When I lived in Hong Kong I started blogging. I used Yahoo 360, which no longer exists. Fortunately I saved all my blog posts to my computer. So, I've finally recreating my blog. No pictures, just writing, but lots of it, from our three years living in Asia. Lots of interesting stories (at least to me!)...if you want to find out what we're doing now, check out my current blog. If you want to read about life in Hong Kong from 2006-2009 start reading below!


Monday, August 1, 2011

Sunday August 2 2008 Friends


I've been going to AWA Chat on Thursday mornings the past couple of weeks, since Nicole and Cody left. This is an informal gathering AWA hosts to help expat ladies meet other expats and get to know more people in Hong Kong. I figure it’s a good deed I can do now before I get too busy with other activities. It's reassuring to newbies to hear from ladies that have been in Hong Kong for several (or many) years. It helps them realize that this experience is doable, maybe even enjoyable, maybe even life-changing and mindblowingly amazing.

Anyway at lunch after Chat someone asked a newcomer how long she thought she would be in Hong Kong, and the newcomer replied with the standard "a couple of years" answer. Another lady sitting next to her said. "You really shouldn't answer like that. People that have been here a long time are going to shy away from being friends with you, because they don't want to get their hearts broken again."
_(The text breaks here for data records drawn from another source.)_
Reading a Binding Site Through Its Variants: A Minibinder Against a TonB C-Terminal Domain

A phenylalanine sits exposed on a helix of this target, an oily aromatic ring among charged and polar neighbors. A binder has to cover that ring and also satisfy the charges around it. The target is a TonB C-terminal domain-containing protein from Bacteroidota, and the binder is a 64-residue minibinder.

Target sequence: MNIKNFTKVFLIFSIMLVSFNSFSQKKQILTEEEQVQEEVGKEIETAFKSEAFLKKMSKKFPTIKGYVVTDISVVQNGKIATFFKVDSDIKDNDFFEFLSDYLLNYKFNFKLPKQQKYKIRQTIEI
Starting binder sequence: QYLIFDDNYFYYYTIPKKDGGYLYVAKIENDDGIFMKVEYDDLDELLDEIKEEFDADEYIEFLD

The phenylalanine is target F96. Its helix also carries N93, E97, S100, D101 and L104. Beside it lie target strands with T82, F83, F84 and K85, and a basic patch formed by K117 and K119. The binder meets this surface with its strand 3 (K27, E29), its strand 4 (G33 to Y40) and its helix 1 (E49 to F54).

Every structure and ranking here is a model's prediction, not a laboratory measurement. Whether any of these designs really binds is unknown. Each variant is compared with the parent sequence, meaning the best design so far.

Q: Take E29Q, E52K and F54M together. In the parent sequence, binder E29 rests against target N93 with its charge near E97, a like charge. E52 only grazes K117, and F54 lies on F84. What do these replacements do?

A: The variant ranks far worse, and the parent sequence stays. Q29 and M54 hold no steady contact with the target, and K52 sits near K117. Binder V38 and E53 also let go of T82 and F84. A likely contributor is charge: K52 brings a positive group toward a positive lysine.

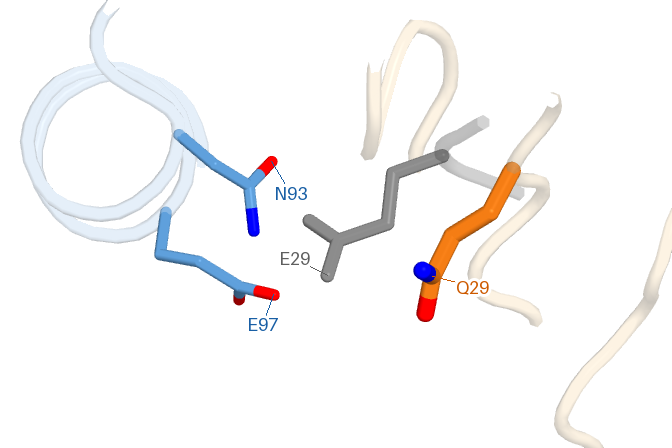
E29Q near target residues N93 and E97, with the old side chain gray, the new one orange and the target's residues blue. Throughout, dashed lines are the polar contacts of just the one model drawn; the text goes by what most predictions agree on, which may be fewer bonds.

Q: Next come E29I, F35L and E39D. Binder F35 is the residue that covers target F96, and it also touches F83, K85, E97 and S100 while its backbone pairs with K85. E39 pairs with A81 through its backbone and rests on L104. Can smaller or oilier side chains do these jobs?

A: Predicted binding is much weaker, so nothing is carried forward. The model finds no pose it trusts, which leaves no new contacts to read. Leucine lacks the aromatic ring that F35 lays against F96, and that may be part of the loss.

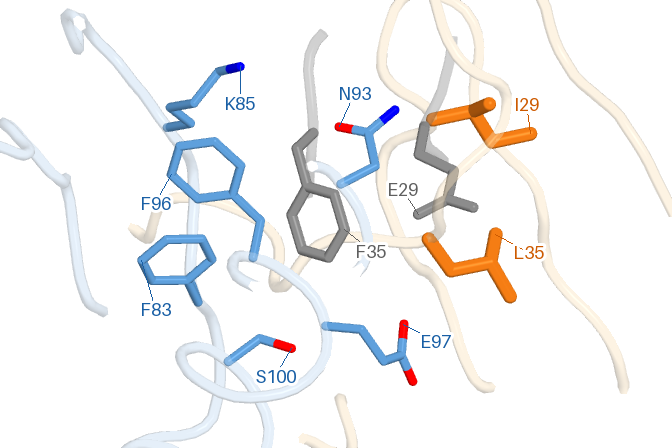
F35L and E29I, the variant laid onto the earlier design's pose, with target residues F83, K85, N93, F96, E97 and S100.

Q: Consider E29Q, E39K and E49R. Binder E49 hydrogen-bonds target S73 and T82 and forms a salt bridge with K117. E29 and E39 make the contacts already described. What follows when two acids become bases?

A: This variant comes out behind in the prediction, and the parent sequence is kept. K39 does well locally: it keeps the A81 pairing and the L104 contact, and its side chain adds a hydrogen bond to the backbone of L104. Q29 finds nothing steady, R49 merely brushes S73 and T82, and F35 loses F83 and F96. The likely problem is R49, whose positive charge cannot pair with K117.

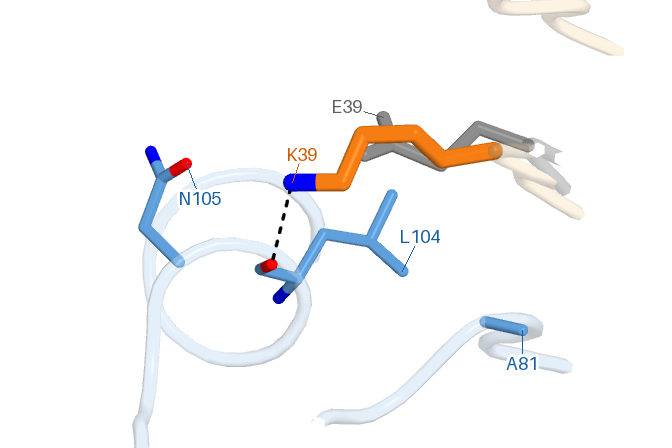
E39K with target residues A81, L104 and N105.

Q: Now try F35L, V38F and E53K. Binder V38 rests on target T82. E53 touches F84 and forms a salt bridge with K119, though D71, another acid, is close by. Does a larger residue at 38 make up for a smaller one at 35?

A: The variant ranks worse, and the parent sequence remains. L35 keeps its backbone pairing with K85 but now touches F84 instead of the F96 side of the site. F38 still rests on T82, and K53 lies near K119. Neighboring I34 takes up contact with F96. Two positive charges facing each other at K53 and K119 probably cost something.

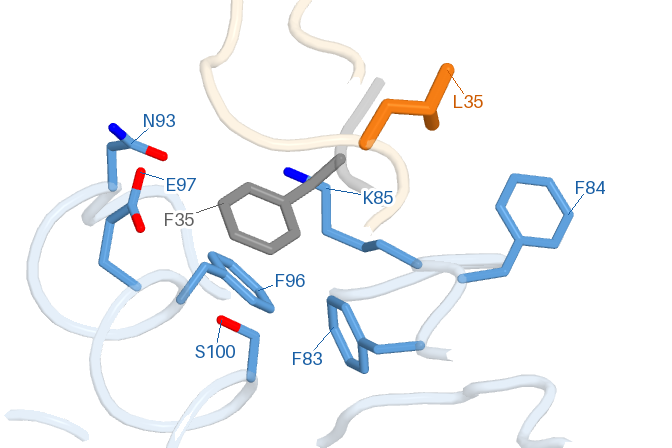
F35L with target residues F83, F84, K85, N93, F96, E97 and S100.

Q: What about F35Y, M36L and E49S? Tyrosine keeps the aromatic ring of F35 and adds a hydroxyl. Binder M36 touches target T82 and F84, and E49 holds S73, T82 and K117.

I know this lady was just speaking for herself, but silently I disagreed with her. There's just no reassurance here that anyone is going to be here next month, let alone next year. I’ve recently seen someone leave suddenly that had been in Hong Kong for seventeen years! They had no idea that they were ever going to leave, until a new business opportunity presented itself to her husband. They had even bought a condo in Thailand. If you're looking for a long term friendship commitment here you might as well stay home.

I'm sad when people I know and have grown to like and love leave HK. But I don't necessarily feel like I've lost them forever, just that our relationship has gone into a new phase. Part of me thinks – “Cool! I have a friend now in Belgium!” And new people show up all the time, maybe one of them will become my friend. Plus, there are all the people I know casually but haven't bothered to get to know better. Maybe I will decide to deepen my friendship with them.

I know part of the difference for me is that I don’t need to have someone to do things with all the time. I like doing things by myself. I enjoy staying home alone. I cherish my friends, but I love my solitude too. Is this something that mothers learn once the nest is empty? We go through so many years of NEVER being alone. Some of us become starved for solitude. It’s like a deficit that needs to be filled.

Friendship is funny. It can be experienced on so many different levels. There the friendships I have with family members, who know me differently than anyone else. There are my old friends - Gail, Eugenie, Cathy, Lee Black, Sally Bass, that have known me so long and so well it’s like they know parts of me that don't even exist anymore. There are our couple friends, the UPT (Texas) ladies, 3M friends. And now I'm learning about expat friends, a whole new category.